=== Section Start ===
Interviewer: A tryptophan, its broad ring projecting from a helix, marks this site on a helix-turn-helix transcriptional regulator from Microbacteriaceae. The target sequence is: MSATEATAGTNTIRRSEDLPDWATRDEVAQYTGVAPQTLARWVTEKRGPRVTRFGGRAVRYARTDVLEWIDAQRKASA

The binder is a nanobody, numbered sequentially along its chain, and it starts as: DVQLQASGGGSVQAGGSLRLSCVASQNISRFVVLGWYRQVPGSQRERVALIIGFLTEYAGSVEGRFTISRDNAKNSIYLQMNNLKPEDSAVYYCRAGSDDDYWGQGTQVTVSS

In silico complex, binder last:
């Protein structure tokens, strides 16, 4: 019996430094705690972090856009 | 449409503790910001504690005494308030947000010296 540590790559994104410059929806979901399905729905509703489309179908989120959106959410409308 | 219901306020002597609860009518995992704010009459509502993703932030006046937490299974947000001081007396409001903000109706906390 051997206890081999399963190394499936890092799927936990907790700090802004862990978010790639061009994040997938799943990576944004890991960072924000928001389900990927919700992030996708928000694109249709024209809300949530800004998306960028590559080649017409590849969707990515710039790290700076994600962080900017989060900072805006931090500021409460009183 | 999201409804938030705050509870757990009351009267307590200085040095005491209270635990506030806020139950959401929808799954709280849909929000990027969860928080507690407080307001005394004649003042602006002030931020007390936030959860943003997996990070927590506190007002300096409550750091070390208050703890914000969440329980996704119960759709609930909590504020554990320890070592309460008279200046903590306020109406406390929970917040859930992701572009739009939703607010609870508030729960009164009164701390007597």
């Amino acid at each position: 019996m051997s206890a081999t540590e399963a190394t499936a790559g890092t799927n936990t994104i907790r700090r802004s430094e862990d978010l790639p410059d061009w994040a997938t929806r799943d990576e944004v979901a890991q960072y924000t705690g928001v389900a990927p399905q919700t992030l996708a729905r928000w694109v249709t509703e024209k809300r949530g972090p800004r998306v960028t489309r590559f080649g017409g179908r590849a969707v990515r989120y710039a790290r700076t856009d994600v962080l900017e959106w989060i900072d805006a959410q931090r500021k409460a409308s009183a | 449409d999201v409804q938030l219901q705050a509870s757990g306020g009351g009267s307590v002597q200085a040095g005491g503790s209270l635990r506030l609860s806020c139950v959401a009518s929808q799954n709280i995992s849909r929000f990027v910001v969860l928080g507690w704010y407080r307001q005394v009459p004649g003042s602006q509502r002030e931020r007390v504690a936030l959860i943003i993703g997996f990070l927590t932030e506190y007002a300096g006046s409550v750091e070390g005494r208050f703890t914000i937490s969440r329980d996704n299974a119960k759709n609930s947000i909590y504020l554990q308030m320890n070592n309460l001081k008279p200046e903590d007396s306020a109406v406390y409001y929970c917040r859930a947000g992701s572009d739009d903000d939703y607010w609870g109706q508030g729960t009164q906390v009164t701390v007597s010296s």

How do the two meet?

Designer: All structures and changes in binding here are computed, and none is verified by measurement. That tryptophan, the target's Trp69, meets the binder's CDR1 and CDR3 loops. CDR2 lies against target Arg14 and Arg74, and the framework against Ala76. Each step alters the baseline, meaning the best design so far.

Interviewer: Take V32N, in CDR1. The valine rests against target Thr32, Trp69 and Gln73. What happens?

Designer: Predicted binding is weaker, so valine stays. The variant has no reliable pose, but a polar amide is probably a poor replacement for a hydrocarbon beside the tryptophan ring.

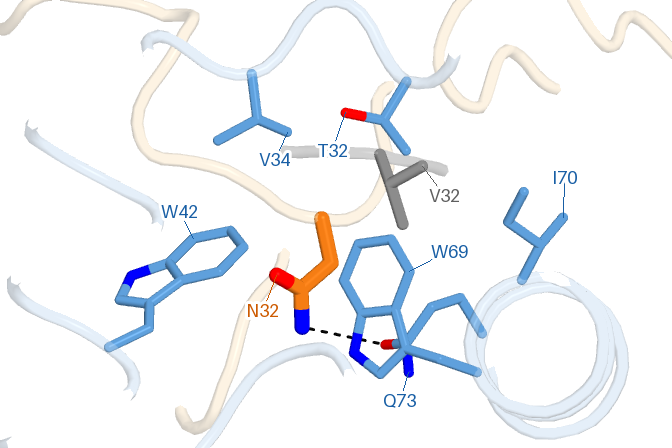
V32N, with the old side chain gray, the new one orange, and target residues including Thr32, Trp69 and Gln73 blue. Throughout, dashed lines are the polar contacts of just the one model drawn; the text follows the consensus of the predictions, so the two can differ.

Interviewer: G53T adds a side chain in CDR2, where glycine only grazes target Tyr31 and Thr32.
=== Section End ===
Reproduce the material exactly; keep pictures out.

**SOLUTION TO THE PROBLEM:**
Interviewer: A tryptophan, its broad ring projecting from a helix, marks this site on a helix-turn-helix transcriptional regulator from Microbacteriaceae. The target sequence is: MSATEATAGTNTIRRSEDLPDWATRDEVAQYTGVAPQTLARWVTEKRGPRVTRFGGRAVRYARTDVLEWIDAQRKASA

The binder is a nanobody, numbered sequentially along its chain, and it starts as: DVQLQASGGGSVQAGGSLRLSCVASQNISRFVVLGWYRQVPGSQRERVALIIGFLTEYAGSVEGRFTISRDNAKNSIYLQMNNLKPEDSAVYYCRAGSDDDYWGQGTQVTVSS

In silico complex, binder last:
């Protein structure tokens, strides 16, 4: 019996430094705690972090856009 | 449409503790910001504690005494308030947000010296 540590790559994104410059929806979901399905729905509703489309179908989120959106959410409308 | 219901306020002597609860009518995992704010009459509502993703932030006046937490299974947000001081007396409001903000109706906390 051997206890081999399963190394499936890092799927936990907790700090802004862990978010790639061009994040997938799943990576944004890991960072924000928001389900990927919700992030996708928000694109249709024209809300949530800004998306960028590559080649017409590849969707990515710039790290700076994600962080900017989060900072805006931090500021409460009183 | 999201409804938030705050509870757990009351009267307590200085040095005491209270635990506030806020139950959401929808799954709280849909929000990027969860928080507690407080307001005394004649003042602006002030931020007390936030959860943003997996990070927590506190007002300096409550750091070390208050703890914000969440329980996704119960759709609930909590504020554990320890070592309460008279200046903590306020109406406390929970917040859930992701572009739009939703607010609870508030729960009164009164701390007597």
């Amino acid at each position: 019996m051997s206890a081999t540590e399963a190394t499936a790559g890092t799927n936990t994104i907790r700090r802004s430094e862990d978010l790639p410059d061009w994040a997938t929806r799943d990576e944004v979901a890991q960072y924000t705690g928001v389900a990927p399905q919700t992030l996708a729905r928000w694109v249709t509703e024209k809300r949530g972090p800004r998306v960028t489309r590559f080649g017409g179908r590849a969707v990515r989120y710039a790290r700076t856009d994600v962080l900017e959106w989060i900072d805006a959410q931090r500021k409460a409308s009183a | 449409d999201v409804q938030l219901q705050a509870s757990g306020g009351g009267s307590v002597q200085a040095g005491g503790s209270l635990r506030l609860s806020c139950v959401a009518s929808q799954n709280i995992s849909r929000f990027v910001v969860l928080g507690w704010y407080r307001q005394v009459p004649g003042s602006q509502r002030e931020r007390v504690a936030l959860i943003i993703g997996f990070l927590t932030e506190y007002a300096g006046s409550v750091e070390g005494r208050f703890t914000i937490s969440r329980d996704n299974a119960k759709n609930s947000i909590y504020l554990q308030m320890n070592n309460l001081k008279p200046e903590d007396s306020a109406v406390y409001y929970c917040r859930a947000g992701s572009d739009d903000d939703y607010w609870g109706q508030g729960t009164q906390v009164t701390v007597s010296s």

How do the two meet?

Designer: All structures and changes in binding here are computed, and none is verified by measurement. That tryptophan, the target's Trp69, meets the binder's CDR1 and CDR3 loops. CDR2 lies against target Arg14 and Arg74, and the framework against Ala76. Each step alters the baseline, meaning the best design so far.

Interviewer: Take V32N, in CDR1. The valine rests against target Thr32, Trp69 and Gln73. What happens?

Designer: Predicted binding is weaker, so valine stays. The variant has no reliable pose, but a polar amide is probably a poor replacement for a hydrocarbon beside the tryptophan ring.

V32N, with the old side chain gray, the new one orange, and target residues including Thr32, Trp69 and Gln73 blue. Throughout, dashed lines are the polar contacts of just the one model drawn; the text follows the consensus of the predictions, so the two can differ.

Interviewer: G53T adds a side chain in CDR2, where glycine only grazes target Tyr31 and Thr32.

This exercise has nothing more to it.